陆沉的后背僵了一下,摩托车拐了个急弯,溅起一片水花。
“我会让他付出代价。”他的声音很冷,却带着种让人安心的力量。
雨刷器在挡风玻璃上左右摆动,擦掉一层又一层的水痕。林砚之看着窗外飞逝的街景,突然想起父亲说过的话:“有些真相,就算埋在土里,也总会发芽的。”
她摸了摸口袋里的铜鹰摆件,还有那本沾了雨水的账本。它们像两团火,在黑暗里烧得很旺,照亮了前方的路。
摩托车最终停在疗养院的后门。陆沉递给她一把伞:“进去看看吧,她一直在等你。”
林砚之看着那扇紧闭的铁门,突然有些害怕。如果妹妹不认得她了怎么办?如果她还在怪当年自己没能保护好她怎么办?

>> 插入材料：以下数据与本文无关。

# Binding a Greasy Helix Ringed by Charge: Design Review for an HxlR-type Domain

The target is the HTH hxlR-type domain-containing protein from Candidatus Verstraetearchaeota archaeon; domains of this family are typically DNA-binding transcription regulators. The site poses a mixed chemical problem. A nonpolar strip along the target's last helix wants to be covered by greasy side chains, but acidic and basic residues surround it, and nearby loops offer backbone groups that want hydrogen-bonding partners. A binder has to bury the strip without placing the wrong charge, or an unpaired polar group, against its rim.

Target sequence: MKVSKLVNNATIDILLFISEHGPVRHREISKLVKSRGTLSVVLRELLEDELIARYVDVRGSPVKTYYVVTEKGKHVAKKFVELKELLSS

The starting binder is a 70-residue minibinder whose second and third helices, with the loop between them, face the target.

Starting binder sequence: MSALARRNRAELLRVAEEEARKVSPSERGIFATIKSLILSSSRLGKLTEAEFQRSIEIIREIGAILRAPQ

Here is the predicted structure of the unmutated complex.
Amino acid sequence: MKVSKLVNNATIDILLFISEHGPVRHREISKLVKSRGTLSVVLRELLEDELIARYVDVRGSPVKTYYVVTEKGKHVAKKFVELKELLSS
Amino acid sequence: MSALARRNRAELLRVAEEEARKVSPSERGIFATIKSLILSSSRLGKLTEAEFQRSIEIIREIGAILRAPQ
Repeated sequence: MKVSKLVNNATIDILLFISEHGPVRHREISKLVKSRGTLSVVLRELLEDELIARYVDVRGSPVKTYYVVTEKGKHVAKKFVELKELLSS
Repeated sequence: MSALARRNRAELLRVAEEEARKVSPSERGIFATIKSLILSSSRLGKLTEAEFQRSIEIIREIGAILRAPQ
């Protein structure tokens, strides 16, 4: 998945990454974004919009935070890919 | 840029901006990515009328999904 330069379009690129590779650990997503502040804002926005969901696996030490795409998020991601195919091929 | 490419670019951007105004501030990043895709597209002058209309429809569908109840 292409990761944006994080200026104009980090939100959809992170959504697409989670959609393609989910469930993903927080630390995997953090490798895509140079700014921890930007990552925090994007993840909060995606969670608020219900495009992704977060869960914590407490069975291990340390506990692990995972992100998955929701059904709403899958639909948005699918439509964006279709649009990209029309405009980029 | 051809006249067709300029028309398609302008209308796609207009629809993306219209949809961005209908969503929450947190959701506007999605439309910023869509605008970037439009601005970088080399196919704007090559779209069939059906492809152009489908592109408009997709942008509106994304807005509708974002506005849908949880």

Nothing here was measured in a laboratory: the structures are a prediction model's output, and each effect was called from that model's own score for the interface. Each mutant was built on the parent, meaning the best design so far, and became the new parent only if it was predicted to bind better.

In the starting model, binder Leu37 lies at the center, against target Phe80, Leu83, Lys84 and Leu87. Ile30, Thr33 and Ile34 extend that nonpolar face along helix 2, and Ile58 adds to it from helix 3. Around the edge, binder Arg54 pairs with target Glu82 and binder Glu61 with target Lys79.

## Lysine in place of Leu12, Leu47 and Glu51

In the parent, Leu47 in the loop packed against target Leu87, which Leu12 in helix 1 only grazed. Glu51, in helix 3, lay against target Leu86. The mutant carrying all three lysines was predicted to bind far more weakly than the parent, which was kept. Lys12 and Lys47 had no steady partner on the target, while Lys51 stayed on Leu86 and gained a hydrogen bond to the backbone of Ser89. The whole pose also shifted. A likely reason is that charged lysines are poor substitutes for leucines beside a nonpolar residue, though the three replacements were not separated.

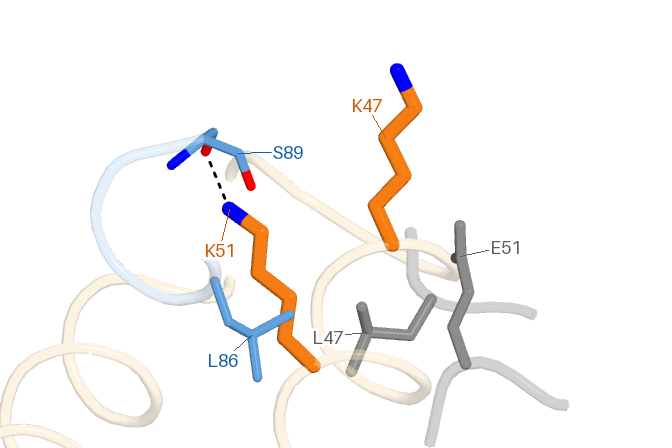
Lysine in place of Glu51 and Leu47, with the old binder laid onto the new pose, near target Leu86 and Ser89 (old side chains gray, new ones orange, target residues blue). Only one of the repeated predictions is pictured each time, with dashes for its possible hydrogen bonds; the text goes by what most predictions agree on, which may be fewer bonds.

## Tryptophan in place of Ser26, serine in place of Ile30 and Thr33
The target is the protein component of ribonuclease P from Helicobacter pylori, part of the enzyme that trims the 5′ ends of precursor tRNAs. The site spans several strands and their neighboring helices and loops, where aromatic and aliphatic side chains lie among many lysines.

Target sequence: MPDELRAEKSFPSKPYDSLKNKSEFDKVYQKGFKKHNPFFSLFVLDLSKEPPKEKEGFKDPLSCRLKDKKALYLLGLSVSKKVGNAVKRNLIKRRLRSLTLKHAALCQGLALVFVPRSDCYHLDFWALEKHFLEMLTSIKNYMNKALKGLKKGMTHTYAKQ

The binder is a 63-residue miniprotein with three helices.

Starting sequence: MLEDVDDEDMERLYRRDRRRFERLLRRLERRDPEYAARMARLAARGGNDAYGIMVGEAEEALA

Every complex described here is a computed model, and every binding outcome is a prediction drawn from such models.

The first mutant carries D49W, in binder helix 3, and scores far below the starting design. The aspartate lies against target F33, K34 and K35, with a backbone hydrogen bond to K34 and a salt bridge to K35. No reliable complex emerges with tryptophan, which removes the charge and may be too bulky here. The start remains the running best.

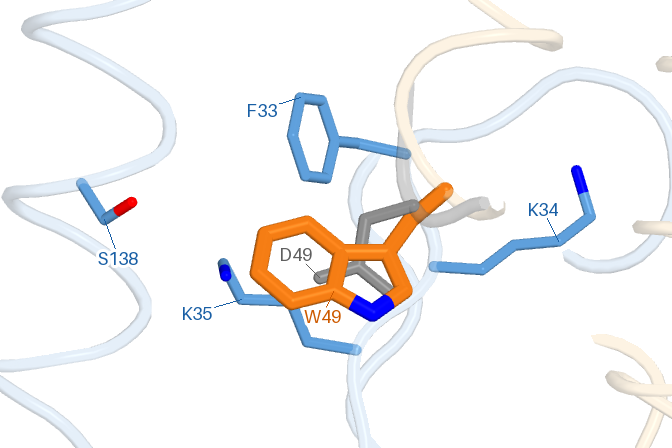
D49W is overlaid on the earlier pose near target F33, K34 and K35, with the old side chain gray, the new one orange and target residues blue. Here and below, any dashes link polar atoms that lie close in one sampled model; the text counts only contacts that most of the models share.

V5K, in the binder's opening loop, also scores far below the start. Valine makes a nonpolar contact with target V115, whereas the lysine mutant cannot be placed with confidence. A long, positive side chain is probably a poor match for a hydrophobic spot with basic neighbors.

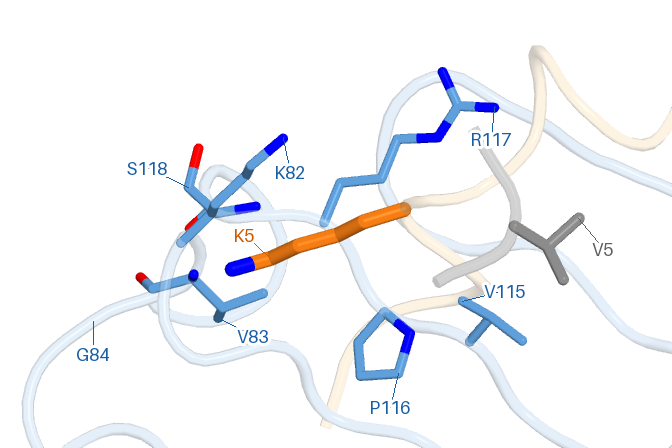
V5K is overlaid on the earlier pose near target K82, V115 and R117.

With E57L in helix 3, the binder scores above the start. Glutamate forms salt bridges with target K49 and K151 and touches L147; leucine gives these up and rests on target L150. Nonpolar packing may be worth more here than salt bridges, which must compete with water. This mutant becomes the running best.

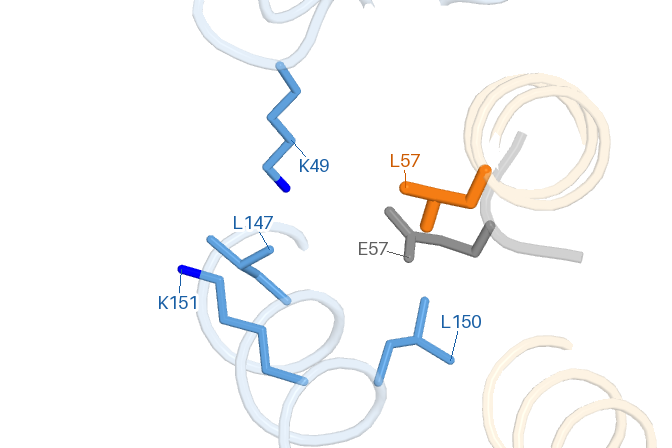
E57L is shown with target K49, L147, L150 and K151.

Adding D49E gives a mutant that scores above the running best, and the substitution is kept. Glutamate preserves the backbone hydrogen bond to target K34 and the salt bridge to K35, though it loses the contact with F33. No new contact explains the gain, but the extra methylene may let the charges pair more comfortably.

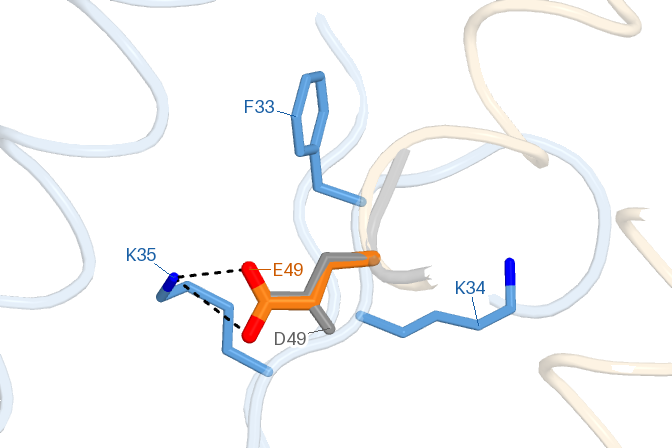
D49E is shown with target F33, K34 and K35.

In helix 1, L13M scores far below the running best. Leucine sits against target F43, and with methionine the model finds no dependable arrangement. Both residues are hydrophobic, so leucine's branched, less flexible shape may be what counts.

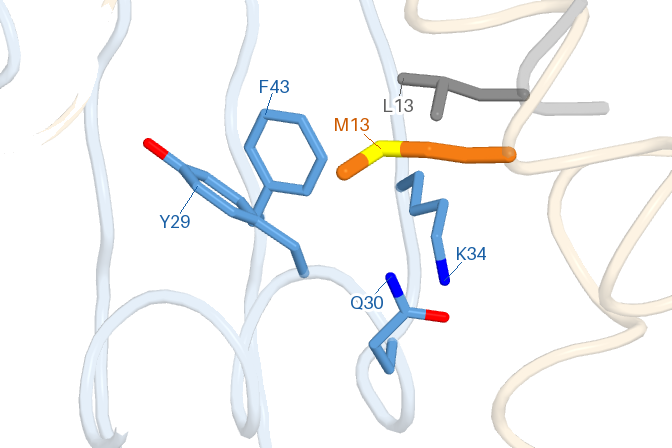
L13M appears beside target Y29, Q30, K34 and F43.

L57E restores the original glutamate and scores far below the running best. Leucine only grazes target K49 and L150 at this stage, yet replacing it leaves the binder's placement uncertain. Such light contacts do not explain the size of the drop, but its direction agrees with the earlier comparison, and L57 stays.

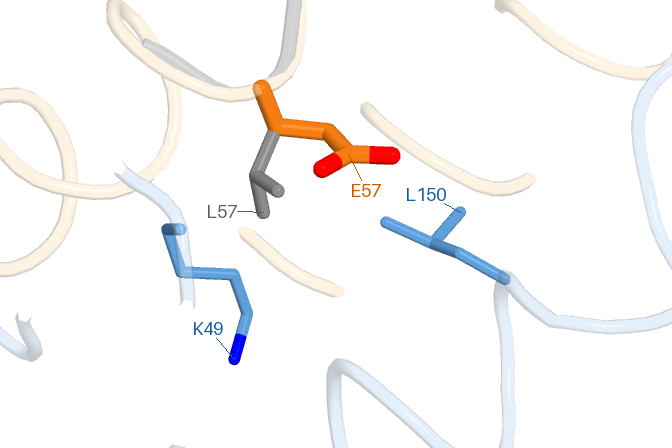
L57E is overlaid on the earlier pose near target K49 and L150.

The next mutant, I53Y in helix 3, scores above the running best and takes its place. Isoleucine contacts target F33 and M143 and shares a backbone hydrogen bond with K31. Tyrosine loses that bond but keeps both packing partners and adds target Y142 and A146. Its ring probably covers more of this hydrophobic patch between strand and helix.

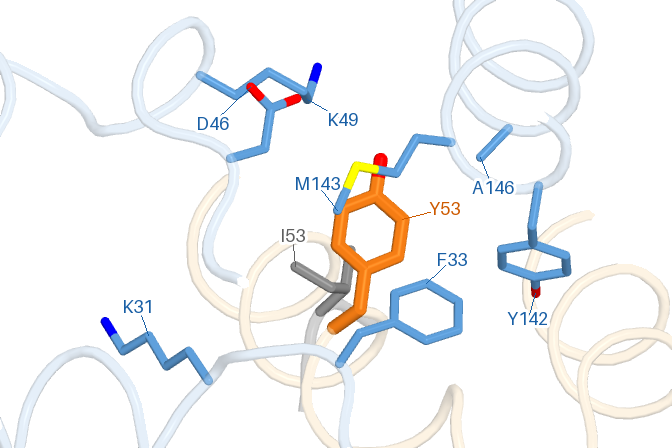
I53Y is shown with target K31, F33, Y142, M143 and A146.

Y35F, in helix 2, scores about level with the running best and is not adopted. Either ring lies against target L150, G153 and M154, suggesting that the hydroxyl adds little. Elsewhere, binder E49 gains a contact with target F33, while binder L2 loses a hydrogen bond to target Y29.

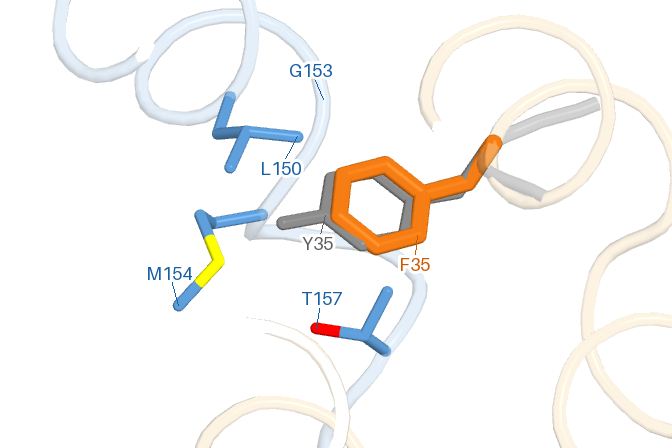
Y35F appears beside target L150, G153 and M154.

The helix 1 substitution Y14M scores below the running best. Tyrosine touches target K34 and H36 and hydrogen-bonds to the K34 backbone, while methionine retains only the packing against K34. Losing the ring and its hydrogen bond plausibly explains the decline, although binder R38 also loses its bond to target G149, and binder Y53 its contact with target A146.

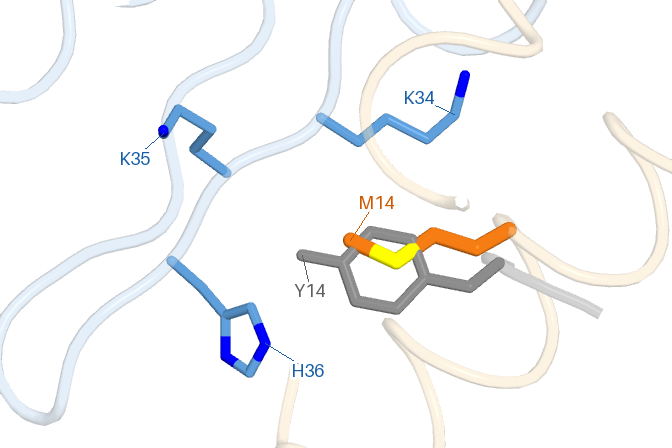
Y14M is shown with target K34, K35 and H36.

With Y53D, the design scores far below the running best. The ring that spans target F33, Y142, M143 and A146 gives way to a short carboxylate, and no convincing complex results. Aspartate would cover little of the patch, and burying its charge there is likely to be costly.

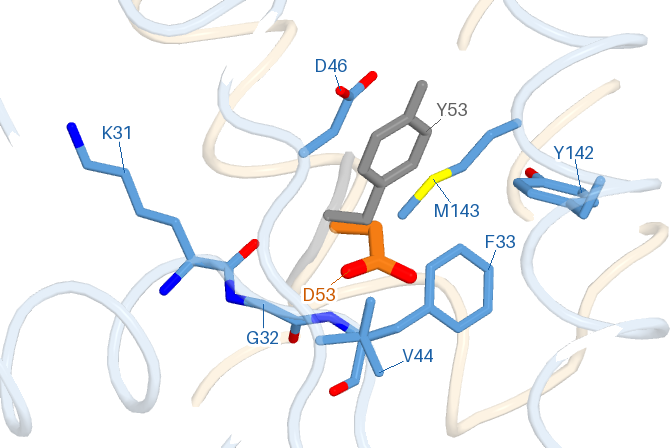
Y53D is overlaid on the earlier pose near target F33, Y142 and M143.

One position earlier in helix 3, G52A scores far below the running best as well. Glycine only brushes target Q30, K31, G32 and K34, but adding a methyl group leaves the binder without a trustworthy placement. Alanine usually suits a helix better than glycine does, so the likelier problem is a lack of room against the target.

“别怕。”陆沉握住她的手,掌心的温度透过手套传过来,“她是你妹妹,血浓于水。”
林砚之深吸一口气,推开车门。雨丝落在她的面具上,像无数双温柔的手,轻轻抚摸着那些结痂的伤口。她知道,无论里面等着她的是什么,她都必须走进去。
因为这一次,她不再是一个人了。